二十四節気
小満
<5月21日>
しょうまん
二十四節気のひとつで。立夏の後の15日目。太陽暦では5月21日頃にあたる。時候としては、陽気盛んにして万物長じ、草木が茂り天地に満ちはじめる頃。
七十二候・花の七十二候
蚕起食桑
<5月21日〜25日頃>
かいこおこってくわをくらう
七十二候のひとつ。「蚕」は飼い蚕の意で、山蚕に対して飼育する蚕のことである。この季節に、食べもせず眠っていた蚕が目を覚まして、桑を食べ始め、食べてはまた眠り、眠ってはまた食べ幼虫となる。この毛蚕から熟蚕になるまで、人は不眠不休で桑を摘み、蚕はその桑を食べに食べて、繭づくりに入る。そんな養蚕風景もいまでは見られなくなってしまった。
空木映雪
<5月21日〜25日頃>
うつぎしろくはえる
花の七十二候のひとつ。開花時期は5月中旬頃〜6月中旬頃。陰暦4月の卯月から出て「うつぎ」という名で呼ばれ、卯月の髄(茎や根の中心にある部分)が空洞になっているので、「空ろ木」が変化して「空木」になったという説もある。材質は硬く、腐りにくい。昔から木くぎや神事のときの杵などに使われていた。見た目が雪のようであることから「雪見草」ともいう。
紅花栄
<5月26日〜30日頃>
こうかさかう
七十二候のひとつ。
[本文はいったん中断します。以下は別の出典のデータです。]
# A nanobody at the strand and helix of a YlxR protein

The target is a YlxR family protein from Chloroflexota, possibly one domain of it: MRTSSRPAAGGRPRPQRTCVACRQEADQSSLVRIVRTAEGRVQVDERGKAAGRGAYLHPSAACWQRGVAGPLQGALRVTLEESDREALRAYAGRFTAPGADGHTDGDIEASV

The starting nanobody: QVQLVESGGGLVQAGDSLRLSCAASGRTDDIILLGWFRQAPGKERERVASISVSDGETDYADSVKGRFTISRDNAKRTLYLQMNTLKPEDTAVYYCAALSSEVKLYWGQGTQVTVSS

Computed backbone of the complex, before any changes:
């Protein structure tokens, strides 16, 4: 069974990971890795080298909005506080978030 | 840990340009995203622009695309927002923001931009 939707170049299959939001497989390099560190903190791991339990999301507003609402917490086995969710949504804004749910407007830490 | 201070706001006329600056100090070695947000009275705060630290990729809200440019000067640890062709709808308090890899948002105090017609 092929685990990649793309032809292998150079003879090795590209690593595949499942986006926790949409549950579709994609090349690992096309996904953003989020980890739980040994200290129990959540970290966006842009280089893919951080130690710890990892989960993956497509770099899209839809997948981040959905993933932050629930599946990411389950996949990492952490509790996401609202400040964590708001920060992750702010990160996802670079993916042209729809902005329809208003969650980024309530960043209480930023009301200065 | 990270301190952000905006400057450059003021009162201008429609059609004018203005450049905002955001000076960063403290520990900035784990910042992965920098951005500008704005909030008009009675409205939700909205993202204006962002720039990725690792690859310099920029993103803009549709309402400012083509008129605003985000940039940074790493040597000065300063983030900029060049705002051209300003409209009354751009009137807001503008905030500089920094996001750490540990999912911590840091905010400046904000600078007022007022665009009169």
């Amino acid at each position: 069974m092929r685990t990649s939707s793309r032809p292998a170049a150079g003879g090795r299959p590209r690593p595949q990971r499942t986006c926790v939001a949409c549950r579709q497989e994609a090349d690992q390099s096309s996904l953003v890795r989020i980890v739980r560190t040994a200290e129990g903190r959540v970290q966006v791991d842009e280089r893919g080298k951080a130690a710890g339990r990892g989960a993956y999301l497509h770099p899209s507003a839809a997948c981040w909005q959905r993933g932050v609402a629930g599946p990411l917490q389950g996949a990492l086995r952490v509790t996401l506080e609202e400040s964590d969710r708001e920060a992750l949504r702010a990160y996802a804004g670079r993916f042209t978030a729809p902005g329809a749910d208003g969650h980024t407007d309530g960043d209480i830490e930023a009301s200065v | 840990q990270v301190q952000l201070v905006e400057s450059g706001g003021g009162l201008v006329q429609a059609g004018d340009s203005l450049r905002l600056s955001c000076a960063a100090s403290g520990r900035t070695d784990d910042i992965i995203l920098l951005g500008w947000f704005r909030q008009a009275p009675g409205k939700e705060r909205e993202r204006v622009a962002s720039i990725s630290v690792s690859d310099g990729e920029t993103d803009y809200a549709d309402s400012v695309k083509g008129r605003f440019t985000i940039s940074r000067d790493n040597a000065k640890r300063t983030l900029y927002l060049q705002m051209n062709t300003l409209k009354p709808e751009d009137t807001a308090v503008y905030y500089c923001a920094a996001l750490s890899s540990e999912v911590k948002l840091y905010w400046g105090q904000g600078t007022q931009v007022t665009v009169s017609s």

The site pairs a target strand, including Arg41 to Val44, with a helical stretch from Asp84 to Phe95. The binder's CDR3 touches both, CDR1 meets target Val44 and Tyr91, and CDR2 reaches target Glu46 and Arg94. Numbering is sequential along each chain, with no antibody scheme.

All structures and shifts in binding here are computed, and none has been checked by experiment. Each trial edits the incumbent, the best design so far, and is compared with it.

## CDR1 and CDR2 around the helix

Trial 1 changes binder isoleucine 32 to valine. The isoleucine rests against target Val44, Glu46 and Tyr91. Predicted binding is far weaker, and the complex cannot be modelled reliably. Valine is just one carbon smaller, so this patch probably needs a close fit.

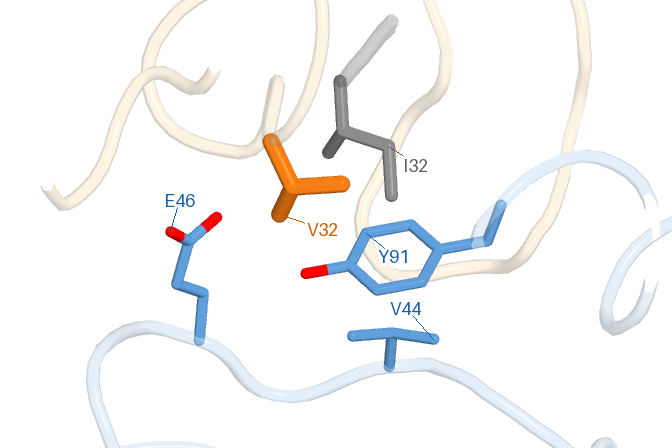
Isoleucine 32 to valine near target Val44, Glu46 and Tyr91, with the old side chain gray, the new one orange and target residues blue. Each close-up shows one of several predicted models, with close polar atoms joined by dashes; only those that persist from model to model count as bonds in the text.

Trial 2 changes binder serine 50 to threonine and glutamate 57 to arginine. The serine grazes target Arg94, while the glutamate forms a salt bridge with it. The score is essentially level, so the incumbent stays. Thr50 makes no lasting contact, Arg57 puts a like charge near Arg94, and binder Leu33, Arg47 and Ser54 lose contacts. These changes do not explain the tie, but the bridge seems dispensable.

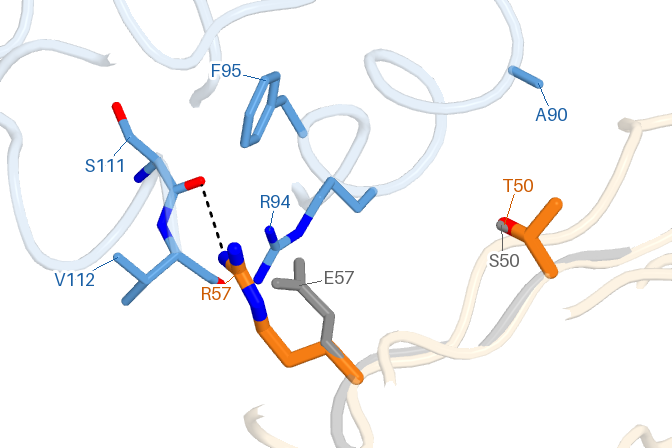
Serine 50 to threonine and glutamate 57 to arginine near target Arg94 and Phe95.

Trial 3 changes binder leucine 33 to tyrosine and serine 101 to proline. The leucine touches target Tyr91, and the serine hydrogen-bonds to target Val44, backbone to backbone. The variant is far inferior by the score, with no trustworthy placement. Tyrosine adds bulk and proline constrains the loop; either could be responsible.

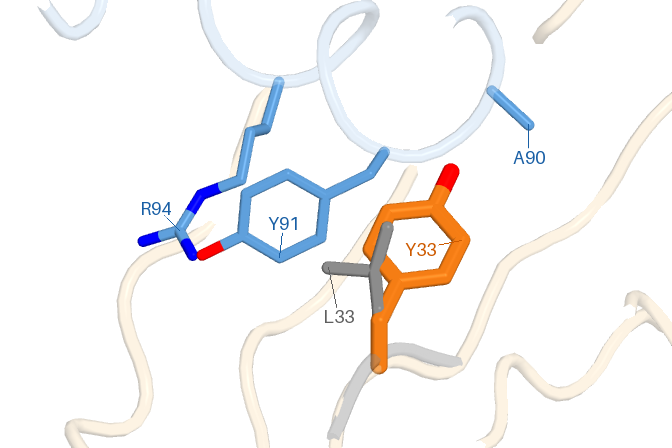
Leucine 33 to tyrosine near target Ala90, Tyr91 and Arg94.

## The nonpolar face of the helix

古くから花は染料、種子は口紅、頬紅の原料であったが今では女性の唇、肌に触れることもない。黄から紅に移り変わる華やいだ花姿は、『万葉集』に『古今和歌集』に「末摘花」として親しまれていた。『源氏物語』には、光源氏が朧月夜の琴の音に惹かれ末摘花姫と契るが翌朝、醜女だったと知るくだりがある。
素馨放香
<5月26日〜30日頃>
そけいかおりをはなつ
花の七十二候のひとつ。開花時期は5月上旬頃〜5月下旬頃。インド、イラン、アラビア地方が原産である。常緑低木、葉は対生し羽状複葉。よく見かけるのは「羽衣ジャスミン」で色は白く、とてもよい香りがする。日本へは慶長(1596〜1615)年間に渡来していた。フィリピンでは「サンバギータ」と呼んで国花としている。
麦秋至
<5月31日〜6月5日頃>
ばくしゅういたる
七十二候のひとつ。青い空と新緑にかこまれ、風わたり黄金色の穂が波打つ麦畑。麦が黄熟するのは5月中旬から7月にかけて。どことなく異国情緒のする風景ではあるが麦は『古事記』、『万葉集』にも出てくる。初夏なのに実りの秋「麦秋」と詠うのは、日本人の精神の豊かさか、はっきりした季節の区分、四季折々を知るからであろうか。
栴檀紫羽
<5月31日〜6月5日頃>
せんだんむらさきにかざす
花の七十二候のひとつ。開花時期は5月下旬頃〜6月中旬頃。葉のつけ根に淡黄色の紫色の小さな花をつける。古名は「あふち」。和名の由来は、秋に楕円形の実が枝一面につき、落葉後も木に残るさまが数珠のようであることから「センダマ」(千珠)の意で命名された説と、たくさんの果実を団子に見立てて「千団子」と命名された説がある。